■ TASK TO COMPLETE
Your output should be the lines below from the one holding "Where do they meet?" through the one holding "Structural biologist: Likely", transcribed exactly, with no pictures.

━━━━━━━━━━━━━━━━

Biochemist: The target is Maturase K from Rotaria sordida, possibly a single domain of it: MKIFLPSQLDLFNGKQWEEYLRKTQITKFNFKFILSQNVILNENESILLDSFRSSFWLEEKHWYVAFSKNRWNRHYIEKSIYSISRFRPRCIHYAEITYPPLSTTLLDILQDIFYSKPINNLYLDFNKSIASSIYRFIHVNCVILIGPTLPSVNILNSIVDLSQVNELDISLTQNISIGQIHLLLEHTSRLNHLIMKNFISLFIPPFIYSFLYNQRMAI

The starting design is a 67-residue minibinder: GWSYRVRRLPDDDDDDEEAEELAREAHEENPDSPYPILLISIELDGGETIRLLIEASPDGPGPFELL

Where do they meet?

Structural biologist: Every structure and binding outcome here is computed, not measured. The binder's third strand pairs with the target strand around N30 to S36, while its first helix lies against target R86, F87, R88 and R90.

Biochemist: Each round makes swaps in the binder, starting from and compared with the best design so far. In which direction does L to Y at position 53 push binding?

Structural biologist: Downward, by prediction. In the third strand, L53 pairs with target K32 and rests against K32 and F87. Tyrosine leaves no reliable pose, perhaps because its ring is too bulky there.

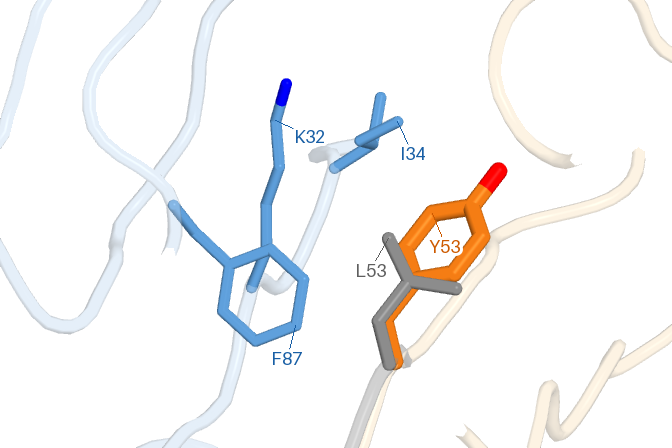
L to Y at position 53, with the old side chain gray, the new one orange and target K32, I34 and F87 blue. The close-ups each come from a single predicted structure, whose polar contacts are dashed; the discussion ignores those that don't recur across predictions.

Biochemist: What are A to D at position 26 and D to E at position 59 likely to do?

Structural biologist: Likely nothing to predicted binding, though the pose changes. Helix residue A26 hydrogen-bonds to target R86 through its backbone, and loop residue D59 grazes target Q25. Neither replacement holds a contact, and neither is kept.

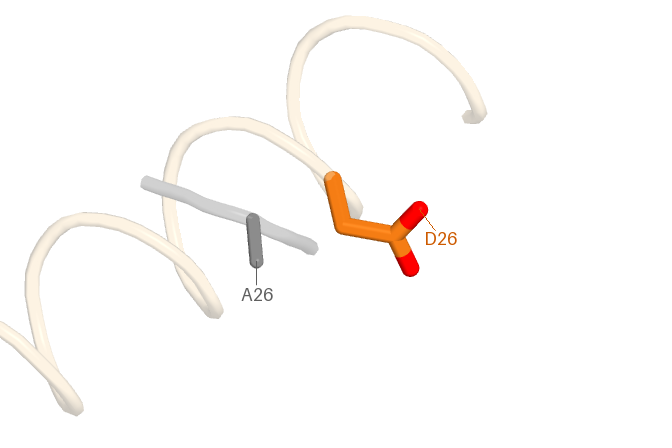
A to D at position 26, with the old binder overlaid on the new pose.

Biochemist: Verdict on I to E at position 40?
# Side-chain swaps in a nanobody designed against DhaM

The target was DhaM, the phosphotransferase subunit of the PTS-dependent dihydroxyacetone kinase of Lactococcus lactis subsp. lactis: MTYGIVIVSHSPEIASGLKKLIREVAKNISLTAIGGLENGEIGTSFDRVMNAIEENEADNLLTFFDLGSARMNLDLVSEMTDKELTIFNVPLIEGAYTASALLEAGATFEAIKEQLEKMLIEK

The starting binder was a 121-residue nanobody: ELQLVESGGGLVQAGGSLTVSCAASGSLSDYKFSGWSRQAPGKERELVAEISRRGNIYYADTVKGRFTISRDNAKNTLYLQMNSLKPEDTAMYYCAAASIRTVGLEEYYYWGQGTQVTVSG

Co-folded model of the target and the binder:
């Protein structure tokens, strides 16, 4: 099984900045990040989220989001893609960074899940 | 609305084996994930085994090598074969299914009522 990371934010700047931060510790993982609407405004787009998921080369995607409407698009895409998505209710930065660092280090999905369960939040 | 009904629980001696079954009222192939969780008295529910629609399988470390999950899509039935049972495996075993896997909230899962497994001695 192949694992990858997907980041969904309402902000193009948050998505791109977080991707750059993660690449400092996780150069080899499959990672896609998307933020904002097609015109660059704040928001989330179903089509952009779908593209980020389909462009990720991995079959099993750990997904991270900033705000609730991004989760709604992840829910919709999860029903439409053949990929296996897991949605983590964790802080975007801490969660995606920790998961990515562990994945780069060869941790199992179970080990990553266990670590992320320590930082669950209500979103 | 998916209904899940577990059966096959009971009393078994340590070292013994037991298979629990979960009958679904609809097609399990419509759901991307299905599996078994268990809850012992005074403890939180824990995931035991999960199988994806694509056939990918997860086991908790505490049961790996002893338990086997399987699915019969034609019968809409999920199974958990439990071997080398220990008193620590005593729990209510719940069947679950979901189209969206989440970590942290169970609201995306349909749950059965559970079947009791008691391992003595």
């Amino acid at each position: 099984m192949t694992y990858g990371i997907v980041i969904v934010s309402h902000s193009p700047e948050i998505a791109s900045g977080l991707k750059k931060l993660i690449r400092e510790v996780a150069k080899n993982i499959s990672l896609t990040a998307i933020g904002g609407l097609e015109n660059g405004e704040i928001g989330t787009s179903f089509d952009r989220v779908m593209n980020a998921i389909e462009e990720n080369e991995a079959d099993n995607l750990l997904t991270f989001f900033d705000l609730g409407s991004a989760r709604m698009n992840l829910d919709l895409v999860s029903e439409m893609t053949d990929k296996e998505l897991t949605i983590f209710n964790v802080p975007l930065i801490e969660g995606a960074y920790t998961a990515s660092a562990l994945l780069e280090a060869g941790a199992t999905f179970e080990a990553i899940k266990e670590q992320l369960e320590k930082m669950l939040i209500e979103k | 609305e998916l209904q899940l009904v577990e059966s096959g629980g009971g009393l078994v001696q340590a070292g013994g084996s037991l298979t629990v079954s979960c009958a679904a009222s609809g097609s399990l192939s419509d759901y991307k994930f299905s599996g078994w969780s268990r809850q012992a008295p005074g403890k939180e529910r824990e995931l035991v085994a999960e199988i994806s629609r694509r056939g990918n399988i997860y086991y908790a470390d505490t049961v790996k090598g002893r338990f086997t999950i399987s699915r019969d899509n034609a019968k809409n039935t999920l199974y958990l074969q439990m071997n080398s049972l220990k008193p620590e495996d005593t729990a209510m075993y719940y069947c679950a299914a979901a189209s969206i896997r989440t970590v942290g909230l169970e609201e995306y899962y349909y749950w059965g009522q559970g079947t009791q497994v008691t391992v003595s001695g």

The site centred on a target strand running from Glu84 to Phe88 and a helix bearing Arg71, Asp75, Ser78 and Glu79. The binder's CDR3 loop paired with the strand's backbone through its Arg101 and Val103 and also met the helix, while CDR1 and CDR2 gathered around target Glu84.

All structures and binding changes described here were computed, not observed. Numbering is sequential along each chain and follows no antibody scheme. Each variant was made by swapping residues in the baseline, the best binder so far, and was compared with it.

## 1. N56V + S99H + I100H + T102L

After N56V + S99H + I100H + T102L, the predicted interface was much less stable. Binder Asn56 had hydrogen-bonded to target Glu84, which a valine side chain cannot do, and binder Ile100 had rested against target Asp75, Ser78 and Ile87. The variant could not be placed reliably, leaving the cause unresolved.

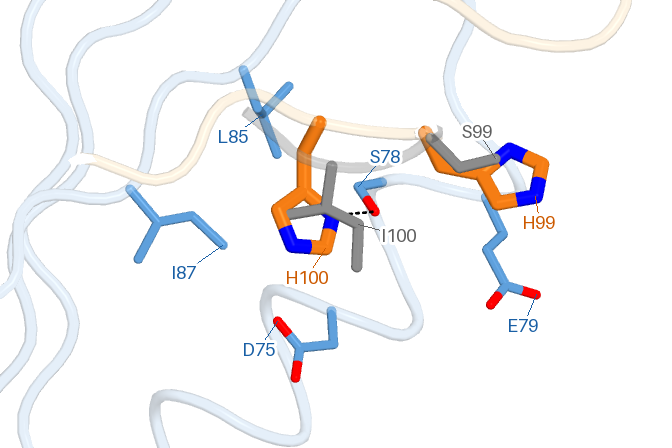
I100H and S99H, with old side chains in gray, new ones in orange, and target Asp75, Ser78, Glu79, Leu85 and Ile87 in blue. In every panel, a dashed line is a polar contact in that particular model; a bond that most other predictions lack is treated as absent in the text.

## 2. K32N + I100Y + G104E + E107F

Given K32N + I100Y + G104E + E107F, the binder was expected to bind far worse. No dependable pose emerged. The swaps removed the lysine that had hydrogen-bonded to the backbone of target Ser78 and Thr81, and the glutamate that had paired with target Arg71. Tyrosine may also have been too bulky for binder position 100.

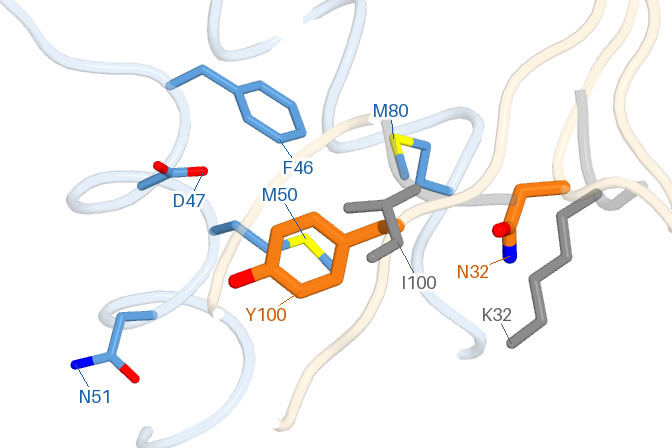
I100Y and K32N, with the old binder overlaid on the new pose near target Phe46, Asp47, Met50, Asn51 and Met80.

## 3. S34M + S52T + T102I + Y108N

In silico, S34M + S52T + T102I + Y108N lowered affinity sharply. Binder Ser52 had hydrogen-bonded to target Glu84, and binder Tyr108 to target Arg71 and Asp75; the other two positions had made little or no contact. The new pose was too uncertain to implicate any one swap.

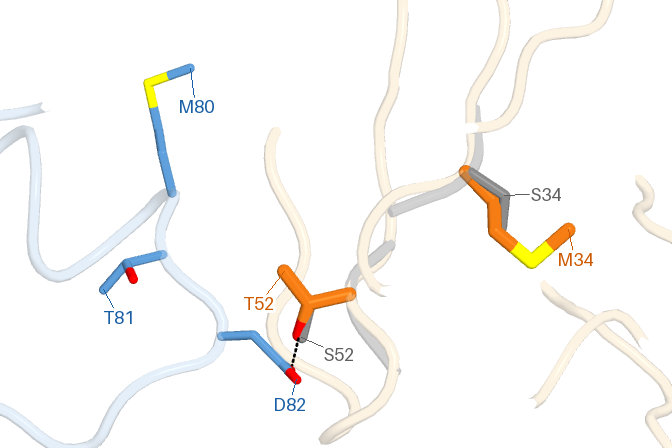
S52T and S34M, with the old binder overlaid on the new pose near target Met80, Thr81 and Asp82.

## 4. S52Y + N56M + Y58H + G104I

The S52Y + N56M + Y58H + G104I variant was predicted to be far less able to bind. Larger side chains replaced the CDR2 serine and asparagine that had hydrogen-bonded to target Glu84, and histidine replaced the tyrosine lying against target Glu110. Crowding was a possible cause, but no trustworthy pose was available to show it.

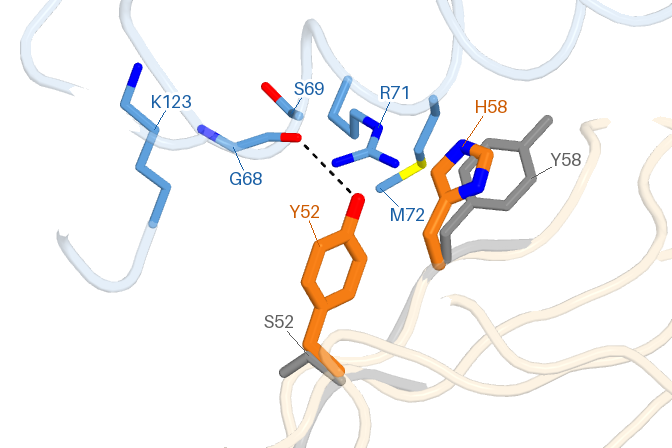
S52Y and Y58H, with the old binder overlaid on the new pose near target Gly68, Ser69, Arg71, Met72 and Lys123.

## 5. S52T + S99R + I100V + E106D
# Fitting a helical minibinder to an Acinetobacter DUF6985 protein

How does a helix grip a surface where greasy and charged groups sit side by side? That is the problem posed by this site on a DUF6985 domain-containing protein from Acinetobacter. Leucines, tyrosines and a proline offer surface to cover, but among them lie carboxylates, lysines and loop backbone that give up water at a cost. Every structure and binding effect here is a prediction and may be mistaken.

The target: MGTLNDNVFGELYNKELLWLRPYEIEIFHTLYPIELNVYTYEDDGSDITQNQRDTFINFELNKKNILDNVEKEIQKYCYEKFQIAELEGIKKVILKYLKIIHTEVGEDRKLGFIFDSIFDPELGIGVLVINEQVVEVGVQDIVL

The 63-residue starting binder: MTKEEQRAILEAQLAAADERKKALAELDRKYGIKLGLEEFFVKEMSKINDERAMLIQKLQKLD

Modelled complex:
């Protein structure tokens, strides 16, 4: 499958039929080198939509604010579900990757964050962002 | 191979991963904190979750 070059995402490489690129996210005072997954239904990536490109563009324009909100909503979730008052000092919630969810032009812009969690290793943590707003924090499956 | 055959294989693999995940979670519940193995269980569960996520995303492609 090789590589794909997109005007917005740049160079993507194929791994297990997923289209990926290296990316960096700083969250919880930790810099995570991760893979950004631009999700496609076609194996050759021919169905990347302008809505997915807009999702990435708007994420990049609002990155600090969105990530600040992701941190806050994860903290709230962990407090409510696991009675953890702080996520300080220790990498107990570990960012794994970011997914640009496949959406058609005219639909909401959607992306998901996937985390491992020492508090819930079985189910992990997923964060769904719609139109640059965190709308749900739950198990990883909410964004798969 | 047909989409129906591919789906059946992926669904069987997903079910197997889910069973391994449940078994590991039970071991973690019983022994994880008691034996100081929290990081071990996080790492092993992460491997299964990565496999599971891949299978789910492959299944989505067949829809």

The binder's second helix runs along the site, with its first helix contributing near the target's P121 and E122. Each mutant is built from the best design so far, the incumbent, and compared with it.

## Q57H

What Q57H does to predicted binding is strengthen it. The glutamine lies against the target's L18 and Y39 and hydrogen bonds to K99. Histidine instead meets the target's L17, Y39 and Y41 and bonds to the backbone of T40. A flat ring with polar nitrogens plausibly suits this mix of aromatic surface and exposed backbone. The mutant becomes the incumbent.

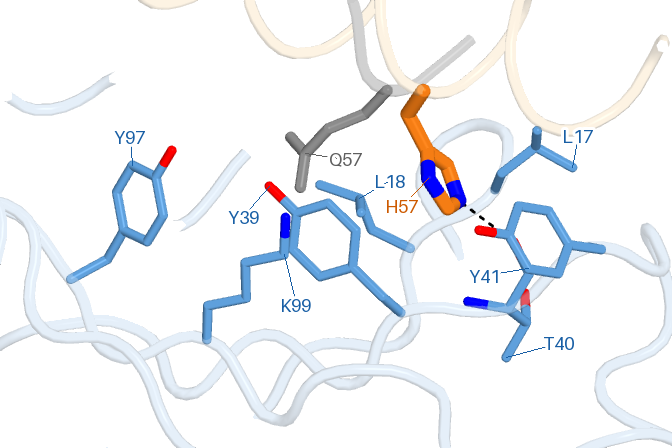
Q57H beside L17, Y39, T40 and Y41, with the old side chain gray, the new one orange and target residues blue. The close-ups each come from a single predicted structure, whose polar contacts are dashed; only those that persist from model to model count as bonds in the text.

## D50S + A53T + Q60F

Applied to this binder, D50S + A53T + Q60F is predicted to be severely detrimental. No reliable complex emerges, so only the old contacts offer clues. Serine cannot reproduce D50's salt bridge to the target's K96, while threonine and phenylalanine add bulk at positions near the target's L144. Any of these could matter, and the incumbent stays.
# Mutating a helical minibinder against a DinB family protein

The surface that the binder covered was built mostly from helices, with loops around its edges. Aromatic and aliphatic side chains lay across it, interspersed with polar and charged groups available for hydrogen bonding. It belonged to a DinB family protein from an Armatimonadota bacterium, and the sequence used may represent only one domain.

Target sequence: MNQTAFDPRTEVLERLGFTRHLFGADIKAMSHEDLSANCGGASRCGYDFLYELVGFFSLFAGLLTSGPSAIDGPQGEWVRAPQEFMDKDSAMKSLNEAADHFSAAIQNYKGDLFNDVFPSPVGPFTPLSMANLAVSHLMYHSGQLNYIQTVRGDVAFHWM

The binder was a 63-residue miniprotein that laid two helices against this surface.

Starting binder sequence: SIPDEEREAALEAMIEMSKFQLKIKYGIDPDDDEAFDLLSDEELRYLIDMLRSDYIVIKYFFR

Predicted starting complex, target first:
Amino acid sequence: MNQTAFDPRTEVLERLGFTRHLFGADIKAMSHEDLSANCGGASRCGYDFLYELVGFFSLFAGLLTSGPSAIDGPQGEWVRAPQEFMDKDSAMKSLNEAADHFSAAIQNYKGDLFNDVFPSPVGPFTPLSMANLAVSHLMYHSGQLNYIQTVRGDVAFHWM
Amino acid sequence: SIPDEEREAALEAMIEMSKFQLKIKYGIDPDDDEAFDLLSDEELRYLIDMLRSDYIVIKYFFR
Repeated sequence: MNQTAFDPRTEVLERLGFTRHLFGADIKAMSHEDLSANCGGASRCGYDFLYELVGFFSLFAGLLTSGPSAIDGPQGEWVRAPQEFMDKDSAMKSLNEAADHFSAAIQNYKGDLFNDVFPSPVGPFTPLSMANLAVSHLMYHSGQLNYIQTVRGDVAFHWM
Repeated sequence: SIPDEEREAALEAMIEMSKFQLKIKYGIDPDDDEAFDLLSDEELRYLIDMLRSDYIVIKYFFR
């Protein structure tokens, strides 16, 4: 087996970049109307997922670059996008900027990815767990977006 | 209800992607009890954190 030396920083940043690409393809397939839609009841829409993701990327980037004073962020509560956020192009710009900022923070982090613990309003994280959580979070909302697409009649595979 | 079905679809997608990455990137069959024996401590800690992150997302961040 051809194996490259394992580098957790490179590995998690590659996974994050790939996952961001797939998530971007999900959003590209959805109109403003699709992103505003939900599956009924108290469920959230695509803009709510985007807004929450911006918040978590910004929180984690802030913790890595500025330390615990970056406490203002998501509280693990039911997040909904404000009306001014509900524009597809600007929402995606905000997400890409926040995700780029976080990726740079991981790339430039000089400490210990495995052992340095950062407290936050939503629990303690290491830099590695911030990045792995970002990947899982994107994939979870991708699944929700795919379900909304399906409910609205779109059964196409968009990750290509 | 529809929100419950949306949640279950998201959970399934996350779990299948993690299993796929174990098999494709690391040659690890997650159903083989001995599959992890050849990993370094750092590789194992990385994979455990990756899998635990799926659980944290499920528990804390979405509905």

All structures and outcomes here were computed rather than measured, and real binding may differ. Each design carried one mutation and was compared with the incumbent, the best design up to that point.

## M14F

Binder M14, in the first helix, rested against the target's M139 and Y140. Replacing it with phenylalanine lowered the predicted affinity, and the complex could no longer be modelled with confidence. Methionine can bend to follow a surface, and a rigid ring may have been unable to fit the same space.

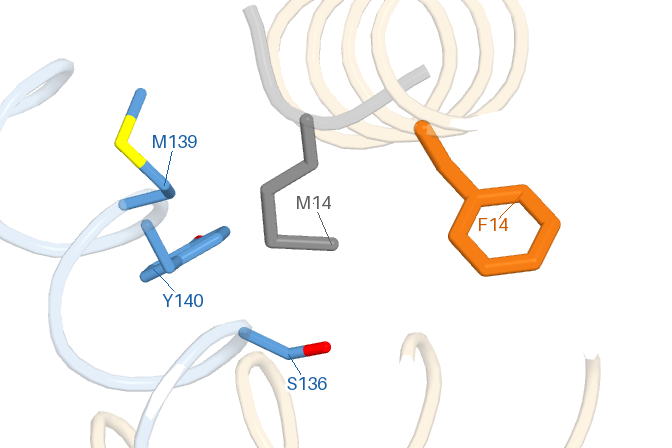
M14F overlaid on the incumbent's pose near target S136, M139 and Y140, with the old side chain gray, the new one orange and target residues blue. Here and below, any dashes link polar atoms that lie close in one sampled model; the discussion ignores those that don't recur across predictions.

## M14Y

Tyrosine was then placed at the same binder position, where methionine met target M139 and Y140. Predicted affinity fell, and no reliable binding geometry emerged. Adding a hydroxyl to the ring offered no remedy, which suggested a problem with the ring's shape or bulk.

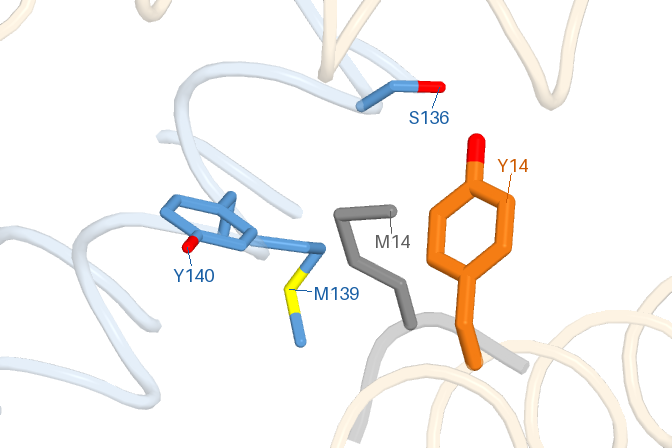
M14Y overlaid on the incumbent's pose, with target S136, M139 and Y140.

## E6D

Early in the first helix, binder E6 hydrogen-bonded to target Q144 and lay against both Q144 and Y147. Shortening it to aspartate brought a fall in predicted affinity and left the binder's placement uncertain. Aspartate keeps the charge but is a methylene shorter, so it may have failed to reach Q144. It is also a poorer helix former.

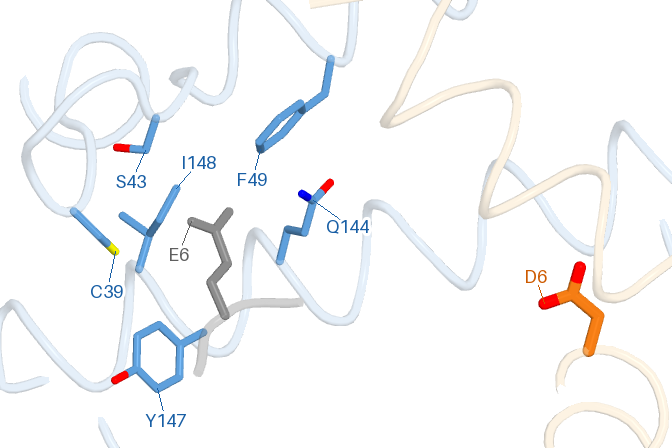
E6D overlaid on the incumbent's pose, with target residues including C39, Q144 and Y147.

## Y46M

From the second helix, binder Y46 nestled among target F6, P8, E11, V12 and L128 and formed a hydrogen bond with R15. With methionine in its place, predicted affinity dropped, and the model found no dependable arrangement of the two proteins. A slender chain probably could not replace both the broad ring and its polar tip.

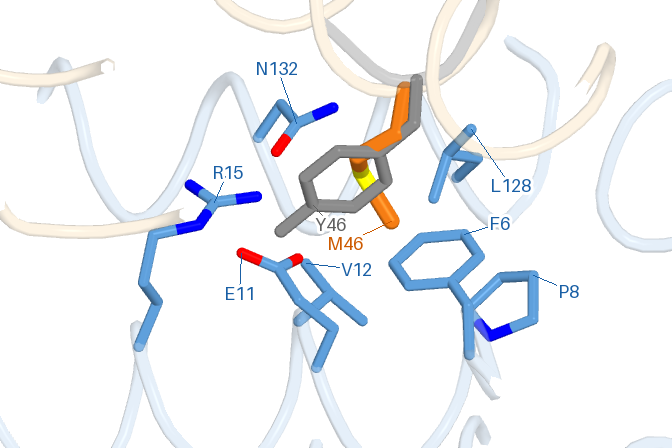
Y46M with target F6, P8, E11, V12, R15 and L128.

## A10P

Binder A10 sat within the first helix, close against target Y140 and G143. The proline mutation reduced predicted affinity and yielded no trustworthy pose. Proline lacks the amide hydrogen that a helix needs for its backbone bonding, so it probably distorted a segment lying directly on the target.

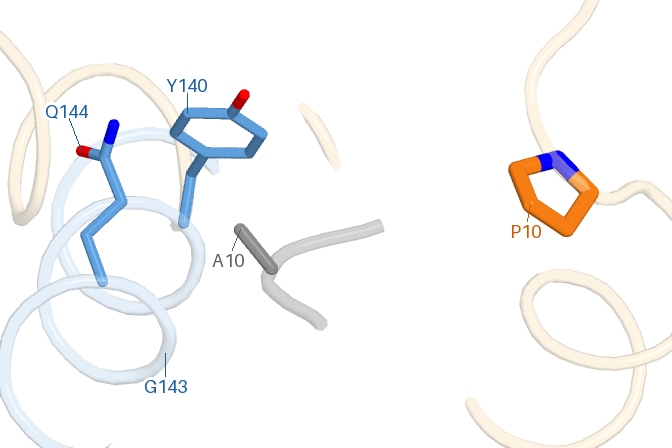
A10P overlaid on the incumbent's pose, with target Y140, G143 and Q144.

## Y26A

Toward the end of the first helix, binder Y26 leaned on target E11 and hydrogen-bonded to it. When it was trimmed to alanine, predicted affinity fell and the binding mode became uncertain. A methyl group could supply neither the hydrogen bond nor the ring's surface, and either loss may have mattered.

━━━━━━━━━━━━━━━━

■ ANSWER TO THIS EXERCISE
Where do they meet?

Structural biologist: Every structure and binding outcome here is computed, not measured. The binder's third strand pairs with the target strand around N30 to S36, while its first helix lies against target R86, F87, R88 and R90.

Biochemist: Each round makes swaps in the binder, starting from and compared with the best design so far. In which direction does L to Y at position 53 push binding?

Structural biologist: Downward, by prediction. In the third strand, L53 pairs with target K32 and rests against K32 and F87. Tyrosine leaves no reliable pose, perhaps because its ring is too bulky there.

L to Y at position 53, with the old side chain gray, the new one orange and target K32, I34 and F87 blue. The close-ups each come from a single predicted structure, whose polar contacts are dashed; the discussion ignores those that don't recur across predictions.

Biochemist: What are A to D at position 26 and D to E at position 59 likely to do?

Structural biologist: Likely nothing to predicted binding, though the pose changes. Helix residue A26 hydrogen-bonds to target R86 through its backbone, and loop residue D59 grazes target Q25. Neither replacement holds a contact, and neither is kept.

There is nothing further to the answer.